**Task objective:**
Please reproduce the following records exactly, with nothing omitted.

**Materials provided:**
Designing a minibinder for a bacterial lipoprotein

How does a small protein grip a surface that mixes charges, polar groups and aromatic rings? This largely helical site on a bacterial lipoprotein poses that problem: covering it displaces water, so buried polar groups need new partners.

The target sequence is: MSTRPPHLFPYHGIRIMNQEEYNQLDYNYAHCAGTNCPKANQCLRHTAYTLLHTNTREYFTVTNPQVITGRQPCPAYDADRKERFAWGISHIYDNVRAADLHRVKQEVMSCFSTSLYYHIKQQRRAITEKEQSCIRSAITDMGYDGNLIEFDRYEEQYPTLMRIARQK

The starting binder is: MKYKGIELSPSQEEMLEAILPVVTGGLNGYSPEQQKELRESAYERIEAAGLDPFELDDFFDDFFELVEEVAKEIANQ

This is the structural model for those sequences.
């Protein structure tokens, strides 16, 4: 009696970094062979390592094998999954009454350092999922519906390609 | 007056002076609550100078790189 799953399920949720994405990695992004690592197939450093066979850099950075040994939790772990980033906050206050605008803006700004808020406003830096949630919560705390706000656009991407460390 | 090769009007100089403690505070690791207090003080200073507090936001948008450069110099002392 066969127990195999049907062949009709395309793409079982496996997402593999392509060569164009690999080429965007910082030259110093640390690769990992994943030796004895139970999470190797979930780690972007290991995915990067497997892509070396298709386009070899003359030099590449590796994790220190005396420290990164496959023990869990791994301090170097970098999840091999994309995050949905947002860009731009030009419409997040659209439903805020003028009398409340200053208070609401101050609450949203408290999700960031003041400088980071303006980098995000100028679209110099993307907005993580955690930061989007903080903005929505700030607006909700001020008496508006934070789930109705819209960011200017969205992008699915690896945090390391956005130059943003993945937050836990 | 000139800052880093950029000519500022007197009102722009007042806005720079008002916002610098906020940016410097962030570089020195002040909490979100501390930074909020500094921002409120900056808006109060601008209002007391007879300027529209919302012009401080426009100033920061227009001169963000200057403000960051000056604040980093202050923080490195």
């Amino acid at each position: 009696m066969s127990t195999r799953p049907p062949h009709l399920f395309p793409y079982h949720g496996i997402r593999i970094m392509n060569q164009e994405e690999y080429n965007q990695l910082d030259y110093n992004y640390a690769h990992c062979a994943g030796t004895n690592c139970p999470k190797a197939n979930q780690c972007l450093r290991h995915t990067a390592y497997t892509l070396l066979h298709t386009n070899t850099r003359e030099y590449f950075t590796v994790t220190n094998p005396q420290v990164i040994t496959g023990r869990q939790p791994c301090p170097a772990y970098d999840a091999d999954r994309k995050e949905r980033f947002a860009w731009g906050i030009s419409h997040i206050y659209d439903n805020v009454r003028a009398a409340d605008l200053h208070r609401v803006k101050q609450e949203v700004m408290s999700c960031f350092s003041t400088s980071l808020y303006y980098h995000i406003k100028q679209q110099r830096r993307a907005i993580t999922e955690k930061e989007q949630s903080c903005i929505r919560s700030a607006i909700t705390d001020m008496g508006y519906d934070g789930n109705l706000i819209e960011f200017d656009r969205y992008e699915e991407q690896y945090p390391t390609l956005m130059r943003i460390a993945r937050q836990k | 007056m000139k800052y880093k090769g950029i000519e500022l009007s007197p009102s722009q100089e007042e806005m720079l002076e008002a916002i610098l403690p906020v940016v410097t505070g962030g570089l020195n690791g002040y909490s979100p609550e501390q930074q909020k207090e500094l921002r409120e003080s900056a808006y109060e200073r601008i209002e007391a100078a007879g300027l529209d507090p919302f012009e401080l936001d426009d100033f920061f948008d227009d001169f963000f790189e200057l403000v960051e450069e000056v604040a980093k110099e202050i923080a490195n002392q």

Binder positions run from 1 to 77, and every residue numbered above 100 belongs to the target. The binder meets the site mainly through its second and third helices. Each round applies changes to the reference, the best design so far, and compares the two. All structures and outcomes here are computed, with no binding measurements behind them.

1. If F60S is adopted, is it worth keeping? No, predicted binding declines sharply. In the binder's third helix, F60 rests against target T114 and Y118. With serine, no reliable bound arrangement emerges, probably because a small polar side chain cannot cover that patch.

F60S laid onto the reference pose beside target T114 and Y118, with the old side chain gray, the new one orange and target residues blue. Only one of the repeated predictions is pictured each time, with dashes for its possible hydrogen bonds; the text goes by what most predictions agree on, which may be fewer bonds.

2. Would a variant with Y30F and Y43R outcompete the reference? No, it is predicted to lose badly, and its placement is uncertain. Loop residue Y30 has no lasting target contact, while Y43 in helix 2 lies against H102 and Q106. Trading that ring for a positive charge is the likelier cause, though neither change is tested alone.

**Response area:**
Designing a minibinder for a bacterial lipoprotein

How does a small protein grip a surface that mixes charges, polar groups and aromatic rings? This largely helical site on a bacterial lipoprotein poses that problem: covering it displaces water, so buried polar groups need new partners.

The target sequence is: MSTRPPHLFPYHGIRIMNQEEYNQLDYNYAHCAGTNCPKANQCLRHTAYTLLHTNTREYFTVTNPQVITGRQPCPAYDADRKERFAWGISHIYDNVRAADLHRVKQEVMSCFSTSLYYHIKQQRRAITEKEQSCIRSAITDMGYDGNLIEFDRYEEQYPTLMRIARQK

The starting binder is: MKYKGIELSPSQEEMLEAILPVVTGGLNGYSPEQQKELRESAYERIEAAGLDPFELDDFFDDFFELVEEVAKEIANQ

This is the structural model for those sequences.
């Protein structure tokens, strides 16, 4: 009696970094062979390592094998999954009454350092999922519906390609 | 007056002076609550100078790189 799953399920949720994405990695992004690592197939450093066979850099950075040994939790772990980033906050206050605008803006700004808020406003830096949630919560705390706000656009991407460390 | 090769009007100089403690505070690791207090003080200073507090936001948008450069110099002392 066969127990195999049907062949009709395309793409079982496996997402593999392509060569164009690999080429965007910082030259110093640390690769990992994943030796004895139970999470190797979930780690972007290991995915990067497997892509070396298709386009070899003359030099590449590796994790220190005396420290990164496959023990869990791994301090170097970098999840091999994309995050949905947002860009731009030009419409997040659209439903805020003028009398409340200053208070609401101050609450949203408290999700960031003041400088980071303006980098995000100028679209110099993307907005993580955690930061989007903080903005929505700030607006909700001020008496508006934070789930109705819209960011200017969205992008699915690896945090390391956005130059943003993945937050836990 | 000139800052880093950029000519500022007197009102722009007042806005720079008002916002610098906020940016410097962030570089020195002040909490979100501390930074909020500094921002409120900056808006109060601008209002007391007879300027529209919302012009401080426009100033920061227009001169963000200057403000960051000056604040980093202050923080490195």
């Amino acid at each position: 009696m066969s127990t195999r799953p049907p062949h009709l399920f395309p793409y079982h949720g496996i997402r593999i970094m392509n060569q164009e994405e690999y080429n965007q990695l910082d030259y110093n992004y640390a690769h990992c062979a994943g030796t004895n690592c139970p999470k190797a197939n979930q780690c972007l450093r290991h995915t990067a390592y497997t892509l070396l066979h298709t386009n070899t850099r003359e030099y590449f950075t590796v994790t220190n094998p005396q420290v990164i040994t496959g023990r869990q939790p791994c301090p170097a772990y970098d999840a091999d999954r994309k995050e949905r980033f947002a860009w731009g906050i030009s419409h997040i206050y659209d439903n805020v009454r003028a009398a409340d605008l200053h208070r609401v803006k101050q609450e949203v700004m408290s999700c960031f350092s003041t400088s980071l808020y303006y980098h995000i406003k100028q679209q110099r830096r993307a907005i993580t999922e955690k930061e989007q949630s903080c903005i929505r919560s700030a607006i909700t705390d001020m008496g508006y519906d934070g789930n109705l706000i819209e960011f200017d656009r969205y992008e699915e991407q690896y945090p390391t390609l956005m130059r943003i460390a993945r937050q836990k | 007056m000139k800052y880093k090769g950029i000519e500022l009007s007197p009102s722009q100089e007042e806005m720079l002076e008002a916002i610098l403690p906020v940016v410097t505070g962030g570089l020195n690791g002040y909490s979100p609550e501390q930074q909020k207090e500094l921002r409120e003080s900056a808006y109060e200073r601008i209002e007391a100078a007879g300027l529209d507090p919302f012009e401080l936001d426009d100033f920061f948008d227009d001169f963000f790189e200057l403000v960051e450069e000056v604040a980093k110099e202050i923080a490195n002392q």

Binder positions run from 1 to 77, and every residue numbered above 100 belongs to the target. The binder meets the site mainly through its second and third helices. Each round applies changes to the reference, the best design so far, and compares the two. All structures and outcomes here are computed, with no binding measurements behind them.

1. If F60S is adopted, is it worth keeping? No, predicted binding declines sharply. In the binder's third helix, F60 rests against target T114 and Y118. With serine, no reliable bound arrangement emerges, probably because a small polar side chain cannot cover that patch.

F60S laid onto the reference pose beside target T114 and Y118, with the old side chain gray, the new one orange and target residues blue. Only one of the repeated predictions is pictured each time, with dashes for its possible hydrogen bonds; the text goes by what most predictions agree on, which may be fewer bonds.

2. Would a variant with Y30F and Y43R outcompete the reference? No, it is predicted to lose badly, and its placement is uncertain. Loop residue Y30 has no lasting target contact, while Y43 in helix 2 lies against H102 and Q106. Trading that ring for a positive charge is the likelier cause, though neither change is tested alone.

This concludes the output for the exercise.